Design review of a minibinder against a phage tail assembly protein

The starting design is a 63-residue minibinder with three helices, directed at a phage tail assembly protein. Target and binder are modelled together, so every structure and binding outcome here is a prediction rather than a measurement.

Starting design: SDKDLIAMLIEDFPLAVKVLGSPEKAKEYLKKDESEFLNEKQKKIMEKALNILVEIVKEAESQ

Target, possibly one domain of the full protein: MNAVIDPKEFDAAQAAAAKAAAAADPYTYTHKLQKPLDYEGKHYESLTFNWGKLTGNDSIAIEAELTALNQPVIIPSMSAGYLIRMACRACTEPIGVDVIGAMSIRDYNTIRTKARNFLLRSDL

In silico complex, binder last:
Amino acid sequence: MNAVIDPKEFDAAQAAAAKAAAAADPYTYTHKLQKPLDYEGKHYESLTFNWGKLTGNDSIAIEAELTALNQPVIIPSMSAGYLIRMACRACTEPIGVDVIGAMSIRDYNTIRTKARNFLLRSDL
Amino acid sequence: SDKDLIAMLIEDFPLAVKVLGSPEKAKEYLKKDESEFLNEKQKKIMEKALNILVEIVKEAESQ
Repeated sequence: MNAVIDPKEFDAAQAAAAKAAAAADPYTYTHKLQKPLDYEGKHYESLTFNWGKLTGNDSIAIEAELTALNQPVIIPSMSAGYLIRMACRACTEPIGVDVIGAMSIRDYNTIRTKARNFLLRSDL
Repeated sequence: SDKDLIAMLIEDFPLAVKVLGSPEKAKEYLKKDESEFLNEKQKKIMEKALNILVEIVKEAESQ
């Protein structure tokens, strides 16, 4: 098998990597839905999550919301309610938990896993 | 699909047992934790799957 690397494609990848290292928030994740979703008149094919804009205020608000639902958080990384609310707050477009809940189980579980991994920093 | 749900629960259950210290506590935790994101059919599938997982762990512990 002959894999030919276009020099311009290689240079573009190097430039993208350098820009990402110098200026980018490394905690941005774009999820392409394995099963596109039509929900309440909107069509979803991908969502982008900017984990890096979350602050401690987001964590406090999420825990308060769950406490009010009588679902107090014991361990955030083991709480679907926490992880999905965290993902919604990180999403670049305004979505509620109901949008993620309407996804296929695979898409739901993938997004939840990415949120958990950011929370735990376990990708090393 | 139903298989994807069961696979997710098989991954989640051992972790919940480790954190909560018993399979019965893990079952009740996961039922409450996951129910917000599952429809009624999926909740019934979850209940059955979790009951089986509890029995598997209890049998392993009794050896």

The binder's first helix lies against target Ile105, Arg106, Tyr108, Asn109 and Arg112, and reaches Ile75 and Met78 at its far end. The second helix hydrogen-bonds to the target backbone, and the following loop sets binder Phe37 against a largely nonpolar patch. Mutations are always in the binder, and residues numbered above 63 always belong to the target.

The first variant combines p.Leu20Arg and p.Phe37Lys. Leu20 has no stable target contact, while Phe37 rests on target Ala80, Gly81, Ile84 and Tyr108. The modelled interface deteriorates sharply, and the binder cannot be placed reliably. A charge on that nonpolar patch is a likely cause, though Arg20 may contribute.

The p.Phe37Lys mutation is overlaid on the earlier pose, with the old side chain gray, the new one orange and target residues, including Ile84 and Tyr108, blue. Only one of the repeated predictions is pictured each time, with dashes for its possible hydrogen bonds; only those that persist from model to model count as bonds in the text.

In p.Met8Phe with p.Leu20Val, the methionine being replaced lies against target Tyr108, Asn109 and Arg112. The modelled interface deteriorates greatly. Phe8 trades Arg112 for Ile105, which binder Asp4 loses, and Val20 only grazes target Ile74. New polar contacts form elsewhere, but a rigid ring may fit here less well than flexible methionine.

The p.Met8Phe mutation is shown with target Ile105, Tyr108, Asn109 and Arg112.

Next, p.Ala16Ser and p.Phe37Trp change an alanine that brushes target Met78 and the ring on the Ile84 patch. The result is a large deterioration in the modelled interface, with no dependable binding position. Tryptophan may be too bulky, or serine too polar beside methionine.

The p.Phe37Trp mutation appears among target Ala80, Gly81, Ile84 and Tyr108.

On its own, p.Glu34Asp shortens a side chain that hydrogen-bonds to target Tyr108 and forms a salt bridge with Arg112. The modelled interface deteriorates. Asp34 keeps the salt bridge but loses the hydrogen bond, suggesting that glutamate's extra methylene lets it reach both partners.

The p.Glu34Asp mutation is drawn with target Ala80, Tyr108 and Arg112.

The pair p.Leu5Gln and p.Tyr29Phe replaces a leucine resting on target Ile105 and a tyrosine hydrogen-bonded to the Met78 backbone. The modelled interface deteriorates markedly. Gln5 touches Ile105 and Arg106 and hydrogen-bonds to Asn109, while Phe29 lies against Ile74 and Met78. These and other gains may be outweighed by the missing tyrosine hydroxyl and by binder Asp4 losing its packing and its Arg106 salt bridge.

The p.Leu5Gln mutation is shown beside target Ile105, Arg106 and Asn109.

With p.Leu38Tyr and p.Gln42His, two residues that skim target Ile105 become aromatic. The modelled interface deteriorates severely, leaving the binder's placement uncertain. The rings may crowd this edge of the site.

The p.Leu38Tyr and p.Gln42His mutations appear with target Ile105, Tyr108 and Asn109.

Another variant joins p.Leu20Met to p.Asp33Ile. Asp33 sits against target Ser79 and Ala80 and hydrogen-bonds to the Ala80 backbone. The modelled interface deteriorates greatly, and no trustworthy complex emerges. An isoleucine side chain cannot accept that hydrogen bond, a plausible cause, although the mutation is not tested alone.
----
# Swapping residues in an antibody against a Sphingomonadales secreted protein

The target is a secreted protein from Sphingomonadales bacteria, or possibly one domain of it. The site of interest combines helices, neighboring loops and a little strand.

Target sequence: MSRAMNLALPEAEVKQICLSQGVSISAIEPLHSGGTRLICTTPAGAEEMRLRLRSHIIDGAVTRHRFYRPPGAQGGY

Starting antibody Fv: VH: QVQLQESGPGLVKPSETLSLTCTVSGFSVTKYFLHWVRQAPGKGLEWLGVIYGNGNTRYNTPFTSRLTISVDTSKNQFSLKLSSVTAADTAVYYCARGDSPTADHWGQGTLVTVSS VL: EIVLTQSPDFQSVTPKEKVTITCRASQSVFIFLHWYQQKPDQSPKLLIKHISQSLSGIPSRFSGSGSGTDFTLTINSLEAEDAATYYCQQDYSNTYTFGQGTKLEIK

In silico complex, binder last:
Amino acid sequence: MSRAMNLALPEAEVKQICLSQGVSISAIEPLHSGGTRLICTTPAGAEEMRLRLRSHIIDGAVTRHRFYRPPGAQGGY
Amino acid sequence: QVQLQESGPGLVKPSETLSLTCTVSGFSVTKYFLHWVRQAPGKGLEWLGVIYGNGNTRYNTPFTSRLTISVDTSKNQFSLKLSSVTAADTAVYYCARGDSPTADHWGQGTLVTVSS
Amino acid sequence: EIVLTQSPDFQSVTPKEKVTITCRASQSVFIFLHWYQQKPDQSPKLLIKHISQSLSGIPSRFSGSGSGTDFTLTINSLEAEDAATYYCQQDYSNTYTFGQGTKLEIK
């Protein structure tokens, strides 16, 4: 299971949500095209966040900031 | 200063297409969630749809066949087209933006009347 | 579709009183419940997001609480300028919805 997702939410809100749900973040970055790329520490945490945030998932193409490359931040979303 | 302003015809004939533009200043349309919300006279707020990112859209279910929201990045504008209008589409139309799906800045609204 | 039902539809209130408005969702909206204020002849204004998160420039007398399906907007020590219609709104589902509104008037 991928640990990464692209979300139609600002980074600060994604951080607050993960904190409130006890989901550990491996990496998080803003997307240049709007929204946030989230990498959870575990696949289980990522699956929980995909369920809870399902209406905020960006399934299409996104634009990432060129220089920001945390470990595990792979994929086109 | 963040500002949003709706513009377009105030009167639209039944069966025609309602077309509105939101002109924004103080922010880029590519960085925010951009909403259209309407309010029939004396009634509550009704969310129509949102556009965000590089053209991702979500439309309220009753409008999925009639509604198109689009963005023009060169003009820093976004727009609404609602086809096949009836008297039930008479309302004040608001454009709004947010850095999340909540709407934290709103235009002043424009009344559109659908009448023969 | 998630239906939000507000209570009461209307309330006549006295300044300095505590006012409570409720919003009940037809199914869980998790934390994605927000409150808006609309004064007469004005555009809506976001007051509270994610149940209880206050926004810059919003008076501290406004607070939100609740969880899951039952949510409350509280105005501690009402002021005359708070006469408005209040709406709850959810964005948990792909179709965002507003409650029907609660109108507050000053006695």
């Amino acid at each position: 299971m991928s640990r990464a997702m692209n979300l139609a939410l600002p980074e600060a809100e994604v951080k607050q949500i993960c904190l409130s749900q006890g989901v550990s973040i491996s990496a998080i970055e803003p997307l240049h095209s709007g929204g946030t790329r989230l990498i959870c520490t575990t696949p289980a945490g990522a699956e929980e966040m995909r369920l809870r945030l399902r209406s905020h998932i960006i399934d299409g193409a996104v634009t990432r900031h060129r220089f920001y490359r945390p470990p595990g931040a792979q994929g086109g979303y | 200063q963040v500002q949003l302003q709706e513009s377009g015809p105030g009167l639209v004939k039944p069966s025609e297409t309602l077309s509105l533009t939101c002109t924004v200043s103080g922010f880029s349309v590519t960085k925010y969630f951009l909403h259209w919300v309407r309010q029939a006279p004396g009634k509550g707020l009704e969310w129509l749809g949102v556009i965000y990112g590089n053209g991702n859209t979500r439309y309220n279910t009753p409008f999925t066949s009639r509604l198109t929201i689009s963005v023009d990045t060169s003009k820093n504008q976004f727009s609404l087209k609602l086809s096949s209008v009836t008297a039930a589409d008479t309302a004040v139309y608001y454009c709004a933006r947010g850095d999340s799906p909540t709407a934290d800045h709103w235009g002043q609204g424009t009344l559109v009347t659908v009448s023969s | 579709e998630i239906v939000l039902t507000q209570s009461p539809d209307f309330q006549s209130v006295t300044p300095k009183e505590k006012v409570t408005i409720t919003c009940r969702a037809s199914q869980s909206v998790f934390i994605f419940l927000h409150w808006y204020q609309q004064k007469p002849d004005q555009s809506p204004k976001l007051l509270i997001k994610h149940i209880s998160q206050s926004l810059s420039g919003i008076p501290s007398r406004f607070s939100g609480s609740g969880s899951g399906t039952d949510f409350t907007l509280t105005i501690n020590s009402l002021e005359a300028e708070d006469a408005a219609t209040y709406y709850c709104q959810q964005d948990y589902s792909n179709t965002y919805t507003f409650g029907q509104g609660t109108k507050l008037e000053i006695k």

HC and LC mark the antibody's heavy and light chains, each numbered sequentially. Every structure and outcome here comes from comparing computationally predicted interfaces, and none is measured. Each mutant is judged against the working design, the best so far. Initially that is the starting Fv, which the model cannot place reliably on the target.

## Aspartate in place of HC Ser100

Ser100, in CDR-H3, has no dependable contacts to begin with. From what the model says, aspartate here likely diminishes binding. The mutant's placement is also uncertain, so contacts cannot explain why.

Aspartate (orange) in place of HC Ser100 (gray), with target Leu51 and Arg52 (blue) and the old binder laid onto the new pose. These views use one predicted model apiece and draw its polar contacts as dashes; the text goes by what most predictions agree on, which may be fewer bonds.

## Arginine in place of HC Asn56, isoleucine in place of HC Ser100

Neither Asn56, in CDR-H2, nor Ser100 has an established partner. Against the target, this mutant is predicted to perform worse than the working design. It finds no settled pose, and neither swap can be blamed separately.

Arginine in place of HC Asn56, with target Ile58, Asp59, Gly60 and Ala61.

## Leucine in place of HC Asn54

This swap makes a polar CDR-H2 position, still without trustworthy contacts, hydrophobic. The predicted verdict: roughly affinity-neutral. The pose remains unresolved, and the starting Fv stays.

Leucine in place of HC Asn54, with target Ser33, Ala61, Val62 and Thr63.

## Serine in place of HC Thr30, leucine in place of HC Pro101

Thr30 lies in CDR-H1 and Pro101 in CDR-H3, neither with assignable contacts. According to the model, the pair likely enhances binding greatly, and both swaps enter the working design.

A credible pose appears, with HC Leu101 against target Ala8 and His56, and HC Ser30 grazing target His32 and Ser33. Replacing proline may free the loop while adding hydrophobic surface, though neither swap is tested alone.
----
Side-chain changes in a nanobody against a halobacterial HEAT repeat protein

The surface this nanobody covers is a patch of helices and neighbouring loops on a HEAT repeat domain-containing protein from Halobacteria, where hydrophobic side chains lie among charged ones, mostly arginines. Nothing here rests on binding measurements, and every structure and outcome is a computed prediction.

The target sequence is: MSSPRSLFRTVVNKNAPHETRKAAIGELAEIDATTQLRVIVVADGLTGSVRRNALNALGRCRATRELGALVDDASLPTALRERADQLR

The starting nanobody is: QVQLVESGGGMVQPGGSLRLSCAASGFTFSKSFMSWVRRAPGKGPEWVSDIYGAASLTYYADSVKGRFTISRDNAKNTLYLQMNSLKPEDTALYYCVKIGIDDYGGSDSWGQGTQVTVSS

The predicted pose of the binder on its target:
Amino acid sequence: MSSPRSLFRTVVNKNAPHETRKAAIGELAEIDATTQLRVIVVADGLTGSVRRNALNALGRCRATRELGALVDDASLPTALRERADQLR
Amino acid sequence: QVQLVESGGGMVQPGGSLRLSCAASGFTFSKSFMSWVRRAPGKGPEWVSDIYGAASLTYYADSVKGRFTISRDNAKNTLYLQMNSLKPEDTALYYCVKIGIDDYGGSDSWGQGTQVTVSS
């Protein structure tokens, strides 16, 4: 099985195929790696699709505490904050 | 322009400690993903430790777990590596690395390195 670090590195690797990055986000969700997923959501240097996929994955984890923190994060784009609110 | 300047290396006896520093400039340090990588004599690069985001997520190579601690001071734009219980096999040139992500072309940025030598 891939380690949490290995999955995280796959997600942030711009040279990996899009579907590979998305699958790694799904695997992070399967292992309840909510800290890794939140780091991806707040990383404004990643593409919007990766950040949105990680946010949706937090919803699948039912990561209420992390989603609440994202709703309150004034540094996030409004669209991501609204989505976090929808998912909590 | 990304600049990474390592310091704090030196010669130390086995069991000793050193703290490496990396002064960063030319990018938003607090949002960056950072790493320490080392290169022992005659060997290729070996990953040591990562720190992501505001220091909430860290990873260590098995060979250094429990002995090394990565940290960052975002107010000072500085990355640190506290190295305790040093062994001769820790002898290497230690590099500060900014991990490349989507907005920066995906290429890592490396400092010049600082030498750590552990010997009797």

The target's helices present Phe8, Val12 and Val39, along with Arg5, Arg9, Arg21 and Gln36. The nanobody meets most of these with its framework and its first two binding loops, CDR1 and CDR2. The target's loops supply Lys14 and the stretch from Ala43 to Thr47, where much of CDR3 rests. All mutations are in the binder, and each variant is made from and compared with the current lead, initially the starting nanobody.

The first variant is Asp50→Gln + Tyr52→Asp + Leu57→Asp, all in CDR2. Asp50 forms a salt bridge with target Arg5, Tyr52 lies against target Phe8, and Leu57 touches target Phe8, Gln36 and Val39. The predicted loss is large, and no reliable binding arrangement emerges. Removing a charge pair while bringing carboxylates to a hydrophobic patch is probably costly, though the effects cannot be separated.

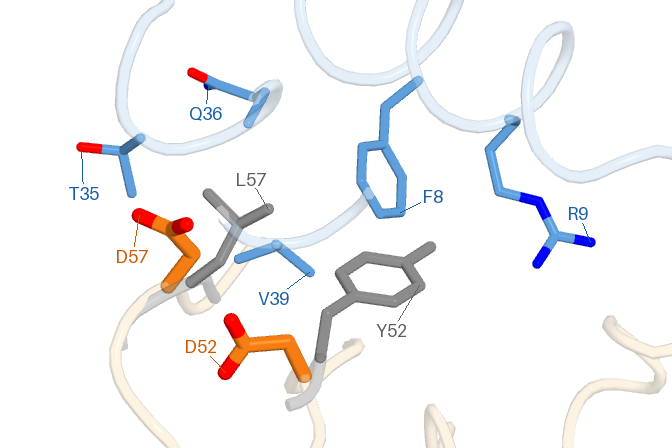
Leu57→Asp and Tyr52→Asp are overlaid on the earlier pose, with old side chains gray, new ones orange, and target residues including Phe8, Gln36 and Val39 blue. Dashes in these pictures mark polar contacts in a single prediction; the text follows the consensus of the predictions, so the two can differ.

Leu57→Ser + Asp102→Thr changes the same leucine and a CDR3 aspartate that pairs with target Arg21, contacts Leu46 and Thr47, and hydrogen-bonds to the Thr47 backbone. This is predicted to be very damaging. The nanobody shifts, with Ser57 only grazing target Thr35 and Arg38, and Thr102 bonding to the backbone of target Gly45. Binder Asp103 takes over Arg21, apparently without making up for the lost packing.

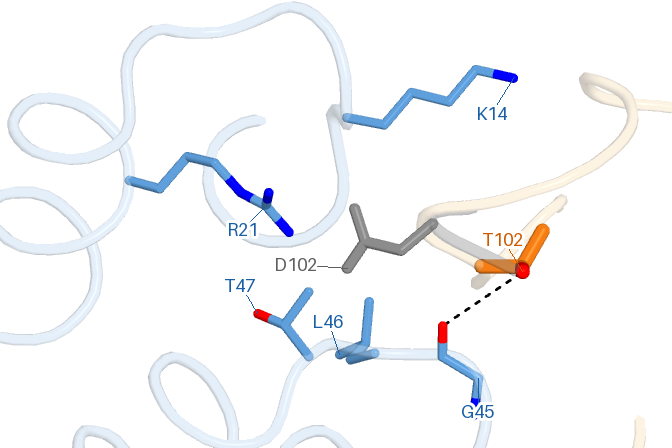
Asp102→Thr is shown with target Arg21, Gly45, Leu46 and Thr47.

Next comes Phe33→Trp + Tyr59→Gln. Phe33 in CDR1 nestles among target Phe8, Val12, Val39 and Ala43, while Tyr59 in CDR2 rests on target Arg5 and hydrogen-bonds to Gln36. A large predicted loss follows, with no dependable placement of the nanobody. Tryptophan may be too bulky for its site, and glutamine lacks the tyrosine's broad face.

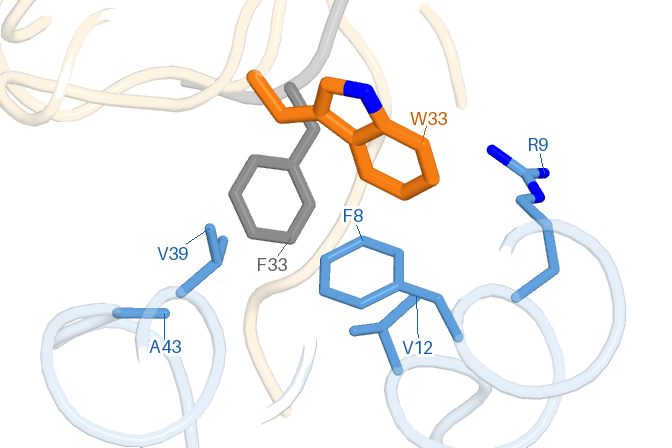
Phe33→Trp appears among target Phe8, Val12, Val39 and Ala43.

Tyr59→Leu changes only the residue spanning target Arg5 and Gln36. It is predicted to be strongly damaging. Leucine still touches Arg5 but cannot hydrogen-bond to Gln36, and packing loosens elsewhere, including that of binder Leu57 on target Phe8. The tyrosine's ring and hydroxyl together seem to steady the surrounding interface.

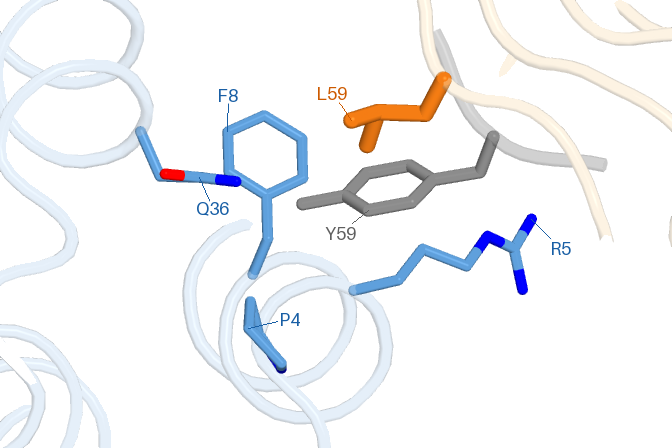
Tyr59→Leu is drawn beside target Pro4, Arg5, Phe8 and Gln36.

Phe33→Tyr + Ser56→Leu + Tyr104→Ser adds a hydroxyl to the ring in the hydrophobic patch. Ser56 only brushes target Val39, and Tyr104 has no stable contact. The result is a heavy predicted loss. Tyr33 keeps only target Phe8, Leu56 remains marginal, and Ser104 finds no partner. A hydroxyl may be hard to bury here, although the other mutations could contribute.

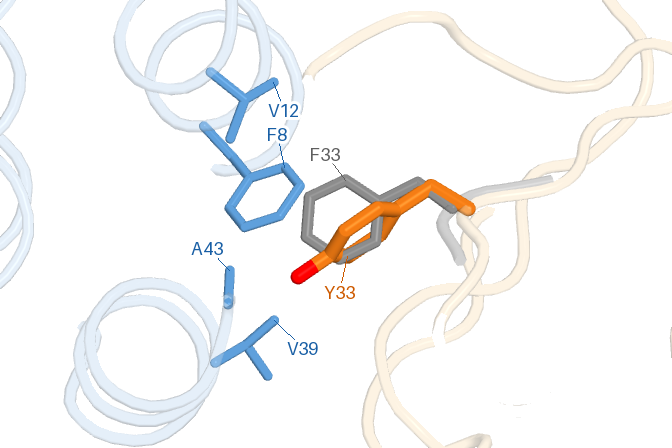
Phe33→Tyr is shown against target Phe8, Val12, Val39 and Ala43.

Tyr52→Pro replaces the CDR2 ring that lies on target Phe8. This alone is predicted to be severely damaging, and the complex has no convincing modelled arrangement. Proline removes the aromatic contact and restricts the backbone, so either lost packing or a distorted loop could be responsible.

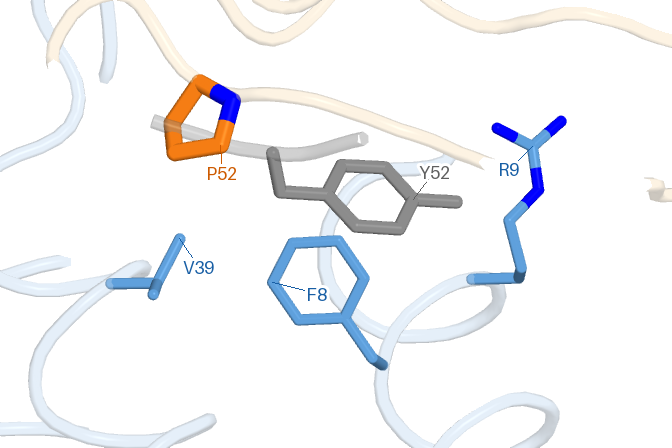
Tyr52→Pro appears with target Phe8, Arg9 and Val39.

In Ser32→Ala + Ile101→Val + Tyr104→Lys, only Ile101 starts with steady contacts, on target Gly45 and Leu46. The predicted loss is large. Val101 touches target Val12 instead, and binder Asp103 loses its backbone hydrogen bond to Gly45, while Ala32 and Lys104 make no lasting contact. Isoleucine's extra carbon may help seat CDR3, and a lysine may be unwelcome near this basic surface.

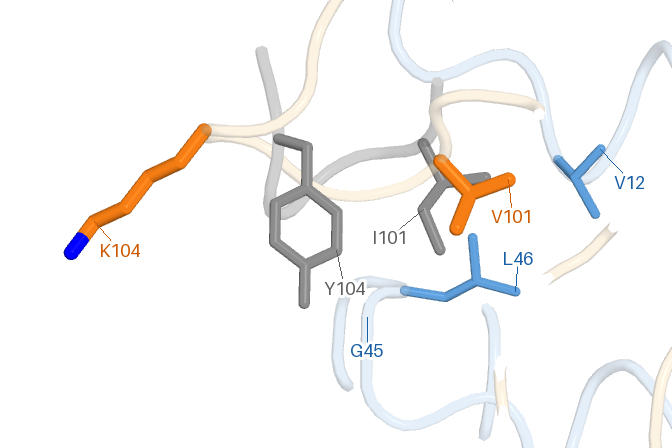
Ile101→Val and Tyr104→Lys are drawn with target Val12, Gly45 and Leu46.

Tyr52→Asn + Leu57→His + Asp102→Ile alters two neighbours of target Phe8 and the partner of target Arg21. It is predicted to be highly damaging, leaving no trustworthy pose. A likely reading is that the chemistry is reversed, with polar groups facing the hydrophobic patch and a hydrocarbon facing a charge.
----
● Work order
The required answer is each line of the data in which the word "SDKDLIAMLIEDFPLAVKVLGSPEKAKEYLKKDESEFLNEKQKKIMEKALNILVEIVKEAESQ" appears.

● Final answer
Starting design: SDKDLIAMLIEDFPLAVKVLGSPEKAKEYLKKDESEFLNEKQKKIMEKALNILVEIVKEAESQ
Amino acid sequence: SDKDLIAMLIEDFPLAVKVLGSPEKAKEYLKKDESEFLNEKQKKIMEKALNILVEIVKEAESQ
Repeated sequence: SDKDLIAMLIEDFPLAVKVLGSPEKAKEYLKKDESEFLNEKQKKIMEKALNILVEIVKEAESQ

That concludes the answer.